CantStopMoving · 23/06/2025 08:12

But the alternative to avoid what you have said is exponential population growth as there always needs to be more people to pay the older generation. It can’t go on forever. The end result would be the end of humanity because there won’t be enough resources to go around.

Edited

Such a simple and unshakeable truth, yet the population growth proponents on here just won't accept it. If they would accept it they would have no arguments left, so I guess they just put their fingers in their ears and go "lalalalala!"

Pomegranatecarnage · 23/06/2025 16:10

Nothing else matters if there’s none of us left!

seriously? Animals? Plants?

EasternStandard · 23/06/2025 16:13

CantStopMoving · 23/06/2025 08:12

But the alternative to avoid what you have said is exponential population growth as there always needs to be more people to pay the older generation. It can’t go on forever. The end result would be the end of humanity because there won’t be enough resources to go around.

Edited

I agree.

Although I still think there’s a nicer path through to a reduced global population and better outcomes. So I wouldn’t do exponential growth no way, but also not the wipe everyone out posts.

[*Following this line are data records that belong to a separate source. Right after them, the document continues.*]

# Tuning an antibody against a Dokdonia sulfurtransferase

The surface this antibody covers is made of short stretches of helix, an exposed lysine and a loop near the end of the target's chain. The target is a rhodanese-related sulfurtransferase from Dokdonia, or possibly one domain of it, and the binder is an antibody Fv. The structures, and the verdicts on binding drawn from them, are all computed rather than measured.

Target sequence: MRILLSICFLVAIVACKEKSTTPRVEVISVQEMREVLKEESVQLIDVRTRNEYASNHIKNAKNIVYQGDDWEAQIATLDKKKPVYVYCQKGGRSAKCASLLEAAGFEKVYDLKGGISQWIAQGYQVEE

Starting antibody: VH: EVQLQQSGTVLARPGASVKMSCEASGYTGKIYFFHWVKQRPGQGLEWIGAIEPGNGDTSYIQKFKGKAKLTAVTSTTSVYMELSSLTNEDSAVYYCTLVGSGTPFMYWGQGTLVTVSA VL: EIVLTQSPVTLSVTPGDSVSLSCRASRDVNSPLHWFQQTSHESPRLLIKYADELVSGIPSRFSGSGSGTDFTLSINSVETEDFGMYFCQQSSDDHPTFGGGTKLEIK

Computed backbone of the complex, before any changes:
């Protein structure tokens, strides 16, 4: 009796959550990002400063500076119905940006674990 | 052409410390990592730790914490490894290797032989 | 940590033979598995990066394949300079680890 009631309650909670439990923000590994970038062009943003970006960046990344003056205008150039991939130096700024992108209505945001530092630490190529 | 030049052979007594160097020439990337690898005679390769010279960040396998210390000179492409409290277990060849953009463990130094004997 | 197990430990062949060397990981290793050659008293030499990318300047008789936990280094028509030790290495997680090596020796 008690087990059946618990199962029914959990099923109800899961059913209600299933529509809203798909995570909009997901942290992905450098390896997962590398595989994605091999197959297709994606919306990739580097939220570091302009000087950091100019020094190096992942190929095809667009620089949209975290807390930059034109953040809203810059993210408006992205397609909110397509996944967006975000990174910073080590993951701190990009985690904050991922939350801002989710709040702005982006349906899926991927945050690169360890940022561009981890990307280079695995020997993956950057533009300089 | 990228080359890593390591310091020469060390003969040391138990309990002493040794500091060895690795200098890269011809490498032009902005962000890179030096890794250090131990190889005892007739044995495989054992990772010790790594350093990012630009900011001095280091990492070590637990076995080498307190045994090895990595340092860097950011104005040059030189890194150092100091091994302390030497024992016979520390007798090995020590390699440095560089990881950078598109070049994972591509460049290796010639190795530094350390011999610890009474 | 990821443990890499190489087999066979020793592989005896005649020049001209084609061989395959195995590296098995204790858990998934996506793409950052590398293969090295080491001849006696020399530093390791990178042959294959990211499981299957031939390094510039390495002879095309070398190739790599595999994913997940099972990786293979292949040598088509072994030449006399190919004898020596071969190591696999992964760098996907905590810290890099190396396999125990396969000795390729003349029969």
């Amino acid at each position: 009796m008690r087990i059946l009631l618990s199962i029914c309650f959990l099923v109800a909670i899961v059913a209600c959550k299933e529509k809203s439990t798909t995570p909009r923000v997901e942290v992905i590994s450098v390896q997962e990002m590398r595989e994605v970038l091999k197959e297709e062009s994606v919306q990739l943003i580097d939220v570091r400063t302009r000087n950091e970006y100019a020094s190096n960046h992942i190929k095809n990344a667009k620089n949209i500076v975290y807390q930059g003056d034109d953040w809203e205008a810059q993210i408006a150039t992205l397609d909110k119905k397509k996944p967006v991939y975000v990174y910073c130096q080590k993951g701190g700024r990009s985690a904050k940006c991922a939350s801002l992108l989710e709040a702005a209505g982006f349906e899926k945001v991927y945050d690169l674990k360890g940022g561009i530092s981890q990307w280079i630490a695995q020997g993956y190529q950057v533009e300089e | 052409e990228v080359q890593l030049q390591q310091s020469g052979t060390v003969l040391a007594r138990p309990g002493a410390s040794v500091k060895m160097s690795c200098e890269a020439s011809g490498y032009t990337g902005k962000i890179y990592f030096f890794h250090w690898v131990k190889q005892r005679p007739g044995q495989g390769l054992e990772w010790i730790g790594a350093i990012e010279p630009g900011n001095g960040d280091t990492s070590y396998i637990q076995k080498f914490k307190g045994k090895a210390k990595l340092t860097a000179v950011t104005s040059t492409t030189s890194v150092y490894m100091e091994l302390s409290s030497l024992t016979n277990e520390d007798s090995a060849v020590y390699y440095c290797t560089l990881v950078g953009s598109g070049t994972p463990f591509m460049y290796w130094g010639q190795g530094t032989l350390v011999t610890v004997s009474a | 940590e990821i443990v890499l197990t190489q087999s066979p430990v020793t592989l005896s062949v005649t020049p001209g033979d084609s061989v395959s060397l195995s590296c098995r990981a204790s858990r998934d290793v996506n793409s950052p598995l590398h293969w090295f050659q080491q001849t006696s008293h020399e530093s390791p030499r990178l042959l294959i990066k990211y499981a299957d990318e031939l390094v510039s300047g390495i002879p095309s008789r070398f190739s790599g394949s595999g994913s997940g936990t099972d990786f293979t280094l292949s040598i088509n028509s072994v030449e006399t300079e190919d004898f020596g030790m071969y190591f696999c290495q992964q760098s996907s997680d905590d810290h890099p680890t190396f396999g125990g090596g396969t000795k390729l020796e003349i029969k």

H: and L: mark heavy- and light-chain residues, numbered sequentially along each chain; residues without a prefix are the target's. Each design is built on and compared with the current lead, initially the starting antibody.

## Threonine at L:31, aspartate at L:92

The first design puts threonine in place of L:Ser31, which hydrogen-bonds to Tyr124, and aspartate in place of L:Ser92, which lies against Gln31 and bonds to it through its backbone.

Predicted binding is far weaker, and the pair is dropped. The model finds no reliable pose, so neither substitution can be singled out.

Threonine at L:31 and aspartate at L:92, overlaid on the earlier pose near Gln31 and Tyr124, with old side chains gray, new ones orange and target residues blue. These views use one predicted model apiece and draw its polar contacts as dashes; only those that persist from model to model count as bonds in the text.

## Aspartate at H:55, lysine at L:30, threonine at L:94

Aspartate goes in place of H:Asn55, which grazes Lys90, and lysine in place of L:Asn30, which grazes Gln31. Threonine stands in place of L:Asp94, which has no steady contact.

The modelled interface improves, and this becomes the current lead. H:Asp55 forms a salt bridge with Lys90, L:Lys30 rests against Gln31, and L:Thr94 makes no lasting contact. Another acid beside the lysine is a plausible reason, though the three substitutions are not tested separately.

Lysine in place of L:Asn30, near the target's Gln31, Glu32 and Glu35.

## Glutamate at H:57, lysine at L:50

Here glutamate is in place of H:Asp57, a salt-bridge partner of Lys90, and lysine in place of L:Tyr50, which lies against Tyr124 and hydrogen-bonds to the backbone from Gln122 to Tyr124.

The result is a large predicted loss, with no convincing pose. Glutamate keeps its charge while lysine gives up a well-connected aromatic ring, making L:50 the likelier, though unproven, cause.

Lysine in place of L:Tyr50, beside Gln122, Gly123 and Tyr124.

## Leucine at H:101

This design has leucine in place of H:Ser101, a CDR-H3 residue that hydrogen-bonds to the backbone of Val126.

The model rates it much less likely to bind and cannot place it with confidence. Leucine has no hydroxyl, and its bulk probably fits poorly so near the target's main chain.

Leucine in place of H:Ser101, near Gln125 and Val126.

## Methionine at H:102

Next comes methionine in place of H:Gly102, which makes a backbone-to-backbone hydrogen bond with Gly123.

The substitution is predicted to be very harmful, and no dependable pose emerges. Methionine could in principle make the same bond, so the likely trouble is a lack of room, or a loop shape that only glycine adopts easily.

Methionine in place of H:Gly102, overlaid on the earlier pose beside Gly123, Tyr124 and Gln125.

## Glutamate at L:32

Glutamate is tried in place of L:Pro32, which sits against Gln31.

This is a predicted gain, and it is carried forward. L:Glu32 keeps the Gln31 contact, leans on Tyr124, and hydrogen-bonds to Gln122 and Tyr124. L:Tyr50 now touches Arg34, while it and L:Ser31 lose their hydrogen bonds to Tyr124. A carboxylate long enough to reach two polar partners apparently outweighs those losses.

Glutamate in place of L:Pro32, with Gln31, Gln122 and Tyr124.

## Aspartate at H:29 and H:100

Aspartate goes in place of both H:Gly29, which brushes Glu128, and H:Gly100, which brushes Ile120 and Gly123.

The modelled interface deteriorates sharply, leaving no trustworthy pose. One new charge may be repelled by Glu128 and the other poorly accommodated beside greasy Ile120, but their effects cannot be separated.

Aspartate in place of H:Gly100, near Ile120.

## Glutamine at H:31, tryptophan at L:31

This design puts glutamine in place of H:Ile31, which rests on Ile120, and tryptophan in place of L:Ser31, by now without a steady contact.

Jumpupjumphigh · 23/06/2025 16:15

BoldGreenDreamer · 22/06/2025 23:24

There's no ebb and flow, current trends are unprecedented.

And, again, the issue is not raw population numbers but the demographics of an aging population.

E.g. - say there's a country with a total population of 20m, of which 16m are working age and supporting 4m retirees. The total population then halves, to 10m over time.

If that 10m compromises 8m working age and 2m retirees, then you still have 4 working age people supporting every 1 retiree.

If, though, you end up with 5m working age and 5m retirees, then its a 1:1 ratio. Either retirees have to receive dramatically less support, or each individual working age person has to do more to support them.

Actual numbers aside, that's the core issue - not that the population is declining but what it looks like demographically, and what that means for people's economic security.

And we're not talking about a "one off" shift, birth rates are continuing to fall but life expectancy is not seeing such a dramatic change, meaning the demographic shift has become (and is expected to continue to get) worse with each passing generation.

If there are solutions available, nobody seems willing to think about them, so towards the tipping point for societal collapse we go...

Well one solution is that increasingly sophisticated automation technology and AI have the capacity to mean people - individually and collectively - can maintain a given standard of living with less raw human labour input than they used to.

We're only failing to see that as a solution because of the limitations of our political thinking. We live in neoliberal capitalist societies where it's just assumed that the benefits of technological advancement automatically accrue to those who own it. So they're reflected in higher asset values among the rich, increasing inequality and a growing sense of panic among the not-rich (as on this thread) about they're going to be supported by fewer workers when "there doesn't appear to be any solution".

There's no law of physics that says it takes a 40 hour working week for 45 years of your life to have a home, enough to eat, a decent standard of living and enough left over to pay taxes to support those who can't work. Society just happens to be organised that way, and part of that organisation is the tribute that flows upwards to the 1% via unearned profit and capital appreciation of all kinds. Most people didn't think about that too much when the outlook for the other 99% was decent enough (and before the difference started snowballing). Now we choose to start thinking about it, or not.